Friday, July 26News That Matters

Ex-Mali President Amadou Passes On In Exile

By Our Reporter

It is grief and sadness in Mali following the unfortunate demise of their former president Amadou Toumani Toure, who passed away on Monday night at a hospital in Turkey, where he was living in exile.

Toure, who led the Sahel nation for a decade before being ousted in a coup,  died at age 72, a family member and a doctor said on Tuesday, although they didn’t give details.

“Amadou Toumani Toure died during the night of Monday to Tuesday in Turkey,” where he had been taken for health reasons, his nephew Oumar Toure told AFP.

A hospital doctor in Bamako said the former leader had recently undergone heart surgery, although it is not clear whether he died of heart complications.

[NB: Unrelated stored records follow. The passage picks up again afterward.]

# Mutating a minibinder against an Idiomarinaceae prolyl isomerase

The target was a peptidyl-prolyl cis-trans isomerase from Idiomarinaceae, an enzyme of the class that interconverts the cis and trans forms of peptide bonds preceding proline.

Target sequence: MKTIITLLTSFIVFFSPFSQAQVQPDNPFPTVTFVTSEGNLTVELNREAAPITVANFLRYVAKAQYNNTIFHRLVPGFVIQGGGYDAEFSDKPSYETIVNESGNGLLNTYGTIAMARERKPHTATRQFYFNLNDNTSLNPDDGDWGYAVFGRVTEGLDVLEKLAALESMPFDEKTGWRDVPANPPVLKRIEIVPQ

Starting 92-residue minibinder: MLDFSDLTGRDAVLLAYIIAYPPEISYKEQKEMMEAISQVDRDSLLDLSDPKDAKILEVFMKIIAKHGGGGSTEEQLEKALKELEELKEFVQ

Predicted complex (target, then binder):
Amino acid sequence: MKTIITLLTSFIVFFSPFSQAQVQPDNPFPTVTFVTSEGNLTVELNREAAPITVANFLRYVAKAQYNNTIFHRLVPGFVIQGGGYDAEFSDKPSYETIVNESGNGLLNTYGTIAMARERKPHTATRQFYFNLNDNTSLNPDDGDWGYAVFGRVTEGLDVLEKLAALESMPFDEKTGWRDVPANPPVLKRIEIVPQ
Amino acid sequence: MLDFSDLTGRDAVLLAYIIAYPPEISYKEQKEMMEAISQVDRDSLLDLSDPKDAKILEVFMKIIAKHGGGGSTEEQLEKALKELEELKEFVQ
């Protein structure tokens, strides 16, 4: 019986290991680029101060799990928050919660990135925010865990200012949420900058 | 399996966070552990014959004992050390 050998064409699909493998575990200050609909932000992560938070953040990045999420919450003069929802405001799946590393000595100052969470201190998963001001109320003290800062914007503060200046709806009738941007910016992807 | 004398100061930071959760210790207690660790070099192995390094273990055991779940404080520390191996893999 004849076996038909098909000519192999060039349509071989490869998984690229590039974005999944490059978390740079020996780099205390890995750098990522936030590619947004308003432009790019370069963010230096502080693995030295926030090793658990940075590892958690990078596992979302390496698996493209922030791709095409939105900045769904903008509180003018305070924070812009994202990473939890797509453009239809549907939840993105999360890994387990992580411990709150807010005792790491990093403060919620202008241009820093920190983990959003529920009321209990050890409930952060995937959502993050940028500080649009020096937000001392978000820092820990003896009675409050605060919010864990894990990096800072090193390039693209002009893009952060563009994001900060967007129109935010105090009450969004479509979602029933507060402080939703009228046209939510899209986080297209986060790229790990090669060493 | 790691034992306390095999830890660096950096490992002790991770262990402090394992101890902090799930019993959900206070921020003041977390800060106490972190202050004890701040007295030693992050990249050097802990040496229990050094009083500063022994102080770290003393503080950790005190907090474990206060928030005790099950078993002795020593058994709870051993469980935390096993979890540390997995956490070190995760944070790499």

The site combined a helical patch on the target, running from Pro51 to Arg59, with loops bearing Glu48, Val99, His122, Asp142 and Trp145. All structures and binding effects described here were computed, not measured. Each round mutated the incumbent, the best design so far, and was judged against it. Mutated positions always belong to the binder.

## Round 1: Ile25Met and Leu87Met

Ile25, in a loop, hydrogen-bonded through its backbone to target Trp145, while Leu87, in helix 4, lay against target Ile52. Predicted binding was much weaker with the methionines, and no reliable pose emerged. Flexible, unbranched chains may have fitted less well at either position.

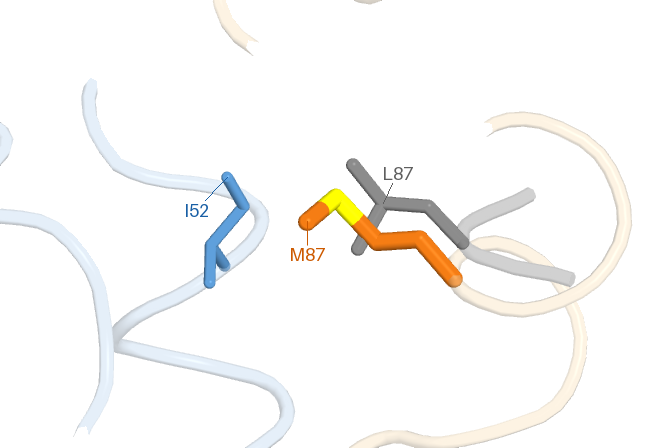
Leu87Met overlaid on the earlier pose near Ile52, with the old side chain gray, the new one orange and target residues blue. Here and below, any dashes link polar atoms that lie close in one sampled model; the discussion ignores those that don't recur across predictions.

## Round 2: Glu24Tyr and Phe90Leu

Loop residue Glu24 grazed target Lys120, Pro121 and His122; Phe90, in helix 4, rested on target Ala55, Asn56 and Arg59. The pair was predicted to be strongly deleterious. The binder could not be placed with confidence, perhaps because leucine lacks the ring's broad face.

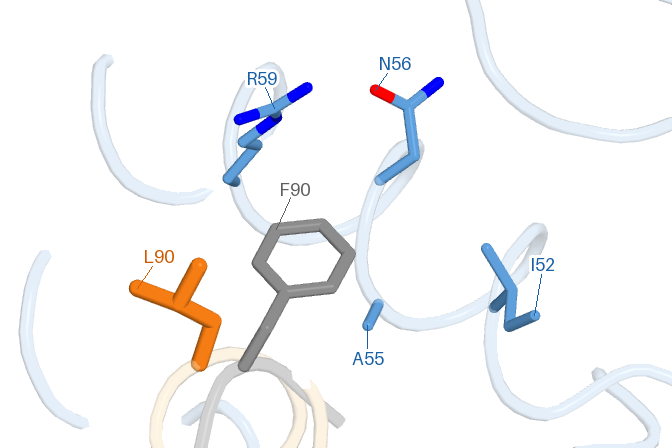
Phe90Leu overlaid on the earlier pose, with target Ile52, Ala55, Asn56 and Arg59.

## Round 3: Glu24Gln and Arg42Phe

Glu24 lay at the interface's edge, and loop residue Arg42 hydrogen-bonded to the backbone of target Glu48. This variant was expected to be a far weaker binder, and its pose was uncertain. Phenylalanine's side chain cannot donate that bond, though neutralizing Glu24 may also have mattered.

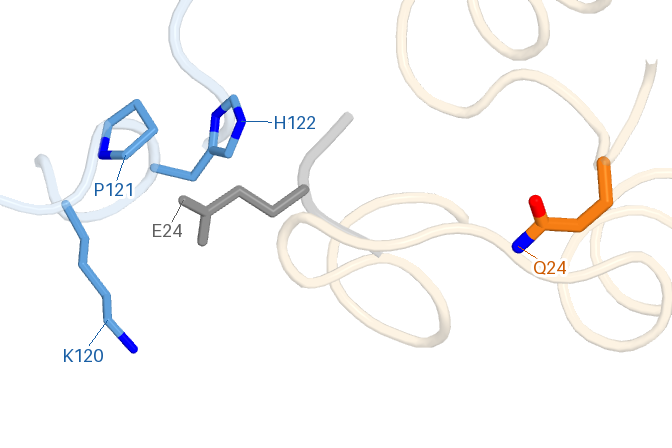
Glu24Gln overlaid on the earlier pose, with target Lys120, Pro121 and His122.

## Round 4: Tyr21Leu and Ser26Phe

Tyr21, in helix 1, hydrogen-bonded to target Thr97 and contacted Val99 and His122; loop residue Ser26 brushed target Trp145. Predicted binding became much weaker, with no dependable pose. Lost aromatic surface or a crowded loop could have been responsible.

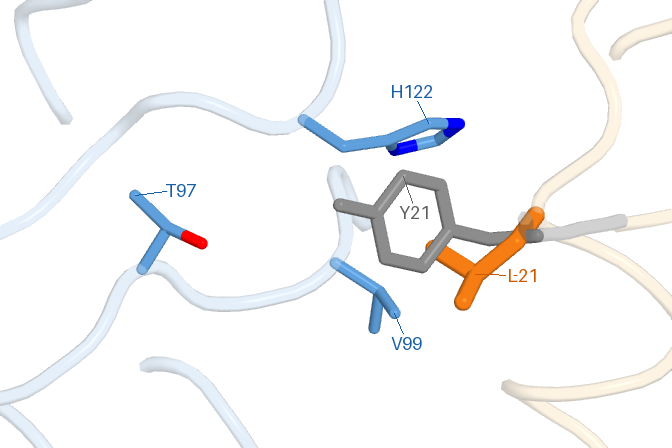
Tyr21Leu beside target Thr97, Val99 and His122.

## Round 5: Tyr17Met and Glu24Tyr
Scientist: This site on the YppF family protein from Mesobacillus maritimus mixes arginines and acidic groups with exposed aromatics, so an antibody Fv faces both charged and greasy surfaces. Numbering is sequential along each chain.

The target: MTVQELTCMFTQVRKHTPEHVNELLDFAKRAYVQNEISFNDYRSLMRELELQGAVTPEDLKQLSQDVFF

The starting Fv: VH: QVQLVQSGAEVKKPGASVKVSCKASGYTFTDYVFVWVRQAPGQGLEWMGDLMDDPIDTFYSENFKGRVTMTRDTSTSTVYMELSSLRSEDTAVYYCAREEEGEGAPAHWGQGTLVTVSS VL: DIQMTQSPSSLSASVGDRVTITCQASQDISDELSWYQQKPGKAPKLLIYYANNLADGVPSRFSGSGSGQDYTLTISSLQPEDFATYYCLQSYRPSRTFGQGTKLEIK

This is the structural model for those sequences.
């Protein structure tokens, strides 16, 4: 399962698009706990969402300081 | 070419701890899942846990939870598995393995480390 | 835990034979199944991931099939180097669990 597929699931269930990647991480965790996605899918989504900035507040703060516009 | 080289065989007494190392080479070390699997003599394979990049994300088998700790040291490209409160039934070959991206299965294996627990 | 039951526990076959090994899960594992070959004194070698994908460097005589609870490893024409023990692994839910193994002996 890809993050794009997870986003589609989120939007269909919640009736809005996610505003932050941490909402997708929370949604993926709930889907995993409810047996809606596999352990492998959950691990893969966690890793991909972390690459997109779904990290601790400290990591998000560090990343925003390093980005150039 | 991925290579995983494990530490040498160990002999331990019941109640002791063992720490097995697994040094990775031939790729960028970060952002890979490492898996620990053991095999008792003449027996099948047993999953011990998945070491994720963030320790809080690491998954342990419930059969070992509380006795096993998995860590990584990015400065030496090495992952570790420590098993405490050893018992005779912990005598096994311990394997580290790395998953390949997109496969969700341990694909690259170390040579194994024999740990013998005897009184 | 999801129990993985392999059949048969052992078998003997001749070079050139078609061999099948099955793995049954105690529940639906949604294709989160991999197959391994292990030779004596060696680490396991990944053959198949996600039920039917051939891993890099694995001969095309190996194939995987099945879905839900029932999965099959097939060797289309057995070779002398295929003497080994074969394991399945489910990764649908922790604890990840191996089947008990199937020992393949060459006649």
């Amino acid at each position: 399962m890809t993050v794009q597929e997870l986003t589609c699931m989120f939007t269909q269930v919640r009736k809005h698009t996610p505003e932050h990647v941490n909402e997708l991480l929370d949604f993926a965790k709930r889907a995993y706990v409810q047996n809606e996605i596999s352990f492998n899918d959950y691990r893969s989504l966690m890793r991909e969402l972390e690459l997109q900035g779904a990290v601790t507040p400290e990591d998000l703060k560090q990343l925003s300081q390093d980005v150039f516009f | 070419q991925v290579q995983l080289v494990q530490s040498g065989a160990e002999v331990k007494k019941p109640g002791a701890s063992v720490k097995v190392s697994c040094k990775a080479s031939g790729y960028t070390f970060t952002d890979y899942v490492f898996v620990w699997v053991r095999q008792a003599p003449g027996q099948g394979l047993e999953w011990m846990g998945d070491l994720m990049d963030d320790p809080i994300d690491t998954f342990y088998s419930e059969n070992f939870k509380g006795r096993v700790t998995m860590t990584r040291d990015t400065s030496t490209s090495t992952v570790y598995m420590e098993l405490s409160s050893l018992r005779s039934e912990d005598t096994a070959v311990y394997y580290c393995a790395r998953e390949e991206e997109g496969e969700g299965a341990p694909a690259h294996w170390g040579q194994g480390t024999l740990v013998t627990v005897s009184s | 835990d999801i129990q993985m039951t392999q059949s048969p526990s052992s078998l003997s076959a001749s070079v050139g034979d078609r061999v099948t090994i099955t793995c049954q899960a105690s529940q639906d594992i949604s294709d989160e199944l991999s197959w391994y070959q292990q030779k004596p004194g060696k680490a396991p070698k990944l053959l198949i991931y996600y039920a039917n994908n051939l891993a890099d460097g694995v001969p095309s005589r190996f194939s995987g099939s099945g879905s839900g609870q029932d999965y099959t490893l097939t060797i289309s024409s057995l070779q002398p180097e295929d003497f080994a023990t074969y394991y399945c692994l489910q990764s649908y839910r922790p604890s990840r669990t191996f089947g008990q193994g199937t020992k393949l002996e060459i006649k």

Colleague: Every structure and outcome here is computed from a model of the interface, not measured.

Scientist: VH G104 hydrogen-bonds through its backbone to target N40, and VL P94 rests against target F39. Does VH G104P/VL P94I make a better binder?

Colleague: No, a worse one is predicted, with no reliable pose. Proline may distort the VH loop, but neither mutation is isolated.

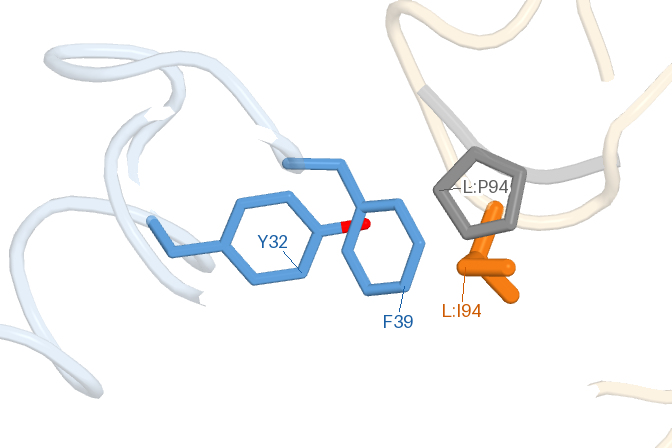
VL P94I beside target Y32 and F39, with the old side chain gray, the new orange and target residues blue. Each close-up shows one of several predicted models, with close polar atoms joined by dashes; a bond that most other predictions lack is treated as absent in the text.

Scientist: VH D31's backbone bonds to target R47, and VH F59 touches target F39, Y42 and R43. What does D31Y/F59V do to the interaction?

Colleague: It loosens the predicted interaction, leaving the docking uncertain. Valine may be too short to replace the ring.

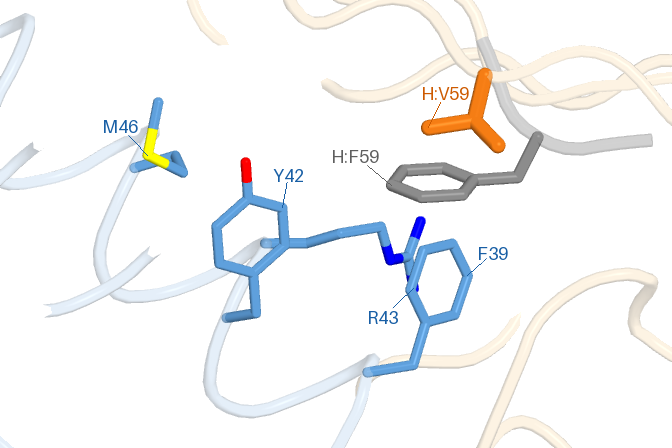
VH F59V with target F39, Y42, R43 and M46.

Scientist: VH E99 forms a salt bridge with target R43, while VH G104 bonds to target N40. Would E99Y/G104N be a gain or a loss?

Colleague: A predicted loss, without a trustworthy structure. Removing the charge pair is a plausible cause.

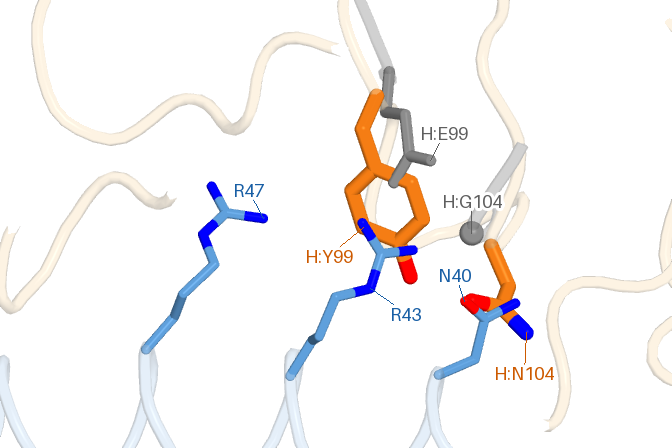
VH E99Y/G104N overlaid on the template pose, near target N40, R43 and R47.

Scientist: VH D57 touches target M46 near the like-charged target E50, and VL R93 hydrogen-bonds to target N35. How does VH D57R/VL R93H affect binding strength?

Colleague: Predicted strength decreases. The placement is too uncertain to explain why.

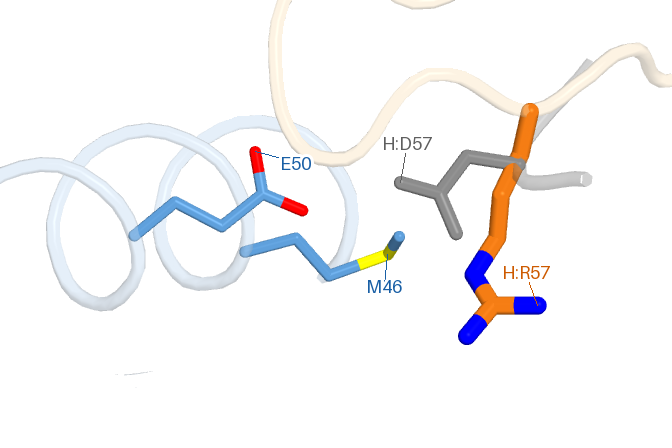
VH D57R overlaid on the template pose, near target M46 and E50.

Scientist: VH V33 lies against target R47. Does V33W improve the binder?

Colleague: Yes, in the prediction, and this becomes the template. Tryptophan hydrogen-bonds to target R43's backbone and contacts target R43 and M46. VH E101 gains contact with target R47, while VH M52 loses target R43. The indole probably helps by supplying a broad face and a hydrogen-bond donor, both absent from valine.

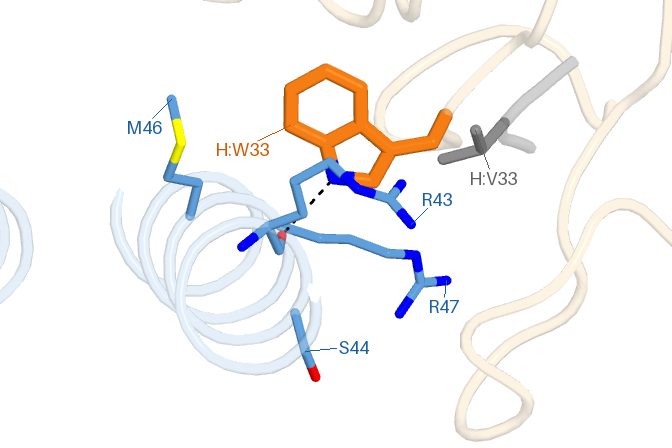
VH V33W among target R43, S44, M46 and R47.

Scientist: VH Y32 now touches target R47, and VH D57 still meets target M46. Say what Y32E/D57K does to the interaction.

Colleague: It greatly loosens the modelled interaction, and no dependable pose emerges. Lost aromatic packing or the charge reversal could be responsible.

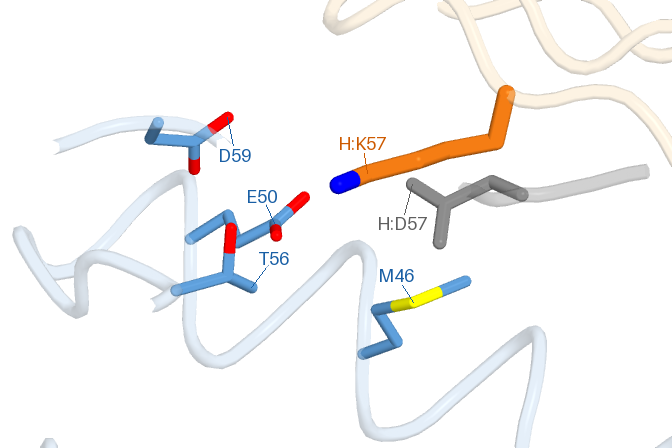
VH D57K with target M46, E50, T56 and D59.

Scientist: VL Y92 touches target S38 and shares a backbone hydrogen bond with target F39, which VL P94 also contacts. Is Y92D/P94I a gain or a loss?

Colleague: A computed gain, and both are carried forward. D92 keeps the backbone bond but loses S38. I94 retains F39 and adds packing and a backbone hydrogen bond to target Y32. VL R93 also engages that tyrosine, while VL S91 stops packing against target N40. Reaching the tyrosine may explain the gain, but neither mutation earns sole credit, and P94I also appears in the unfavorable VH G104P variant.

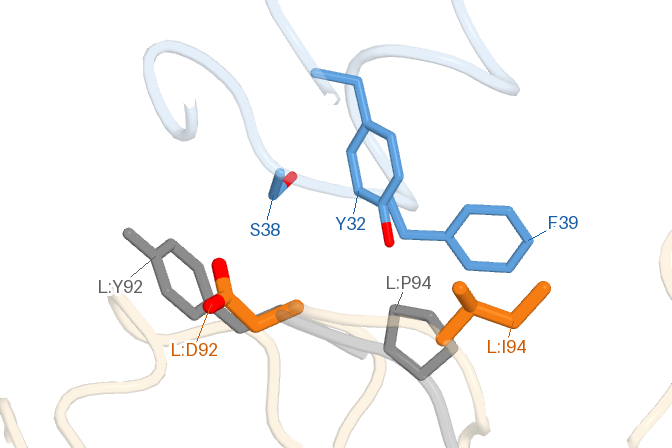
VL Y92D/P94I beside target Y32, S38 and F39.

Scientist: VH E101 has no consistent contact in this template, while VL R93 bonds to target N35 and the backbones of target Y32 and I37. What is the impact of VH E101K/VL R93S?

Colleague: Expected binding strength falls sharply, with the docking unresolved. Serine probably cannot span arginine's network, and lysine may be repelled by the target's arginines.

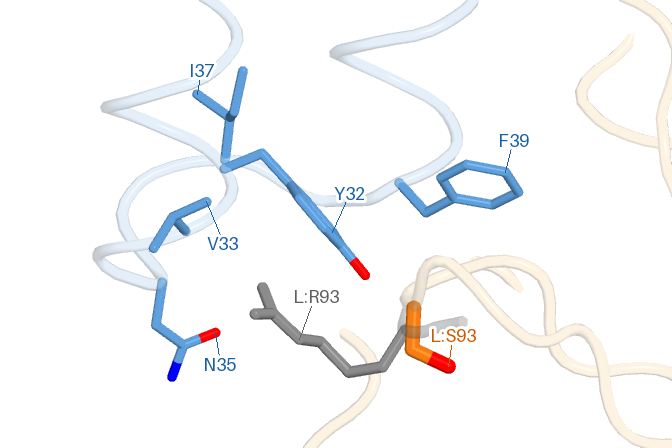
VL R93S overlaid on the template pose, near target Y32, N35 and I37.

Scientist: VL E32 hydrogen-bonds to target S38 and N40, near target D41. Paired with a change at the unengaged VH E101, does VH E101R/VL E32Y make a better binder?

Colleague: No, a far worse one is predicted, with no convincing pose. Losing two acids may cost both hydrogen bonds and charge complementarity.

Although “everything seemed to be going well”, the doctor said he was later transferred to Turkey for medical reasons.

Toure, a former soldier, first took charge of the country for a year in 1991, helping to overthrow the previous regime and install democracy.

He won presidential elections in 2002 and 2007 but was overthrown in 2012 by mutinous soldiers who accused him of failing to support their battle against both Tuareg rebels and jihadist insurgents.

Mali has suffered from chronic instability and repeated coups, the latest coming earlier this year.

Who Is Toure?

Amadou Toumani Touré, born 4th November 1948, ; also known as “ATT”, is a Malian politician who was President of Mali from 2002 to 2012.

Touré was head of President Moussa Traoré’s personal guard (and parachute regiment) when a popular revolution overthrew the regime in March 1991 and Colonel Touré arrested the President and led the revolution.

He presided over a year-long military-civilian transition process that produced a new Constitution and multiparty elections; Touré handed power to Mali’s first democratically elected president, Alpha Oumar Konaré, on 6 June 1992. Konaré promoted Touré to the rank of General.

Ten years later, after retiring from the army, he entered politics as a civilian and won the 2002 presidential election with a broad coalition of support. He was easily re-elected in 2007 to a second and final term.

On 22 March 2012, shortly before his scheduled departure from office, disgruntled soldiers initiated a coup d’état that forced him into hiding.

 As part of the agreement to restore constitutional order to Mali, Touré resigned from the presidency on 8 April, and eleven days later he went into exile.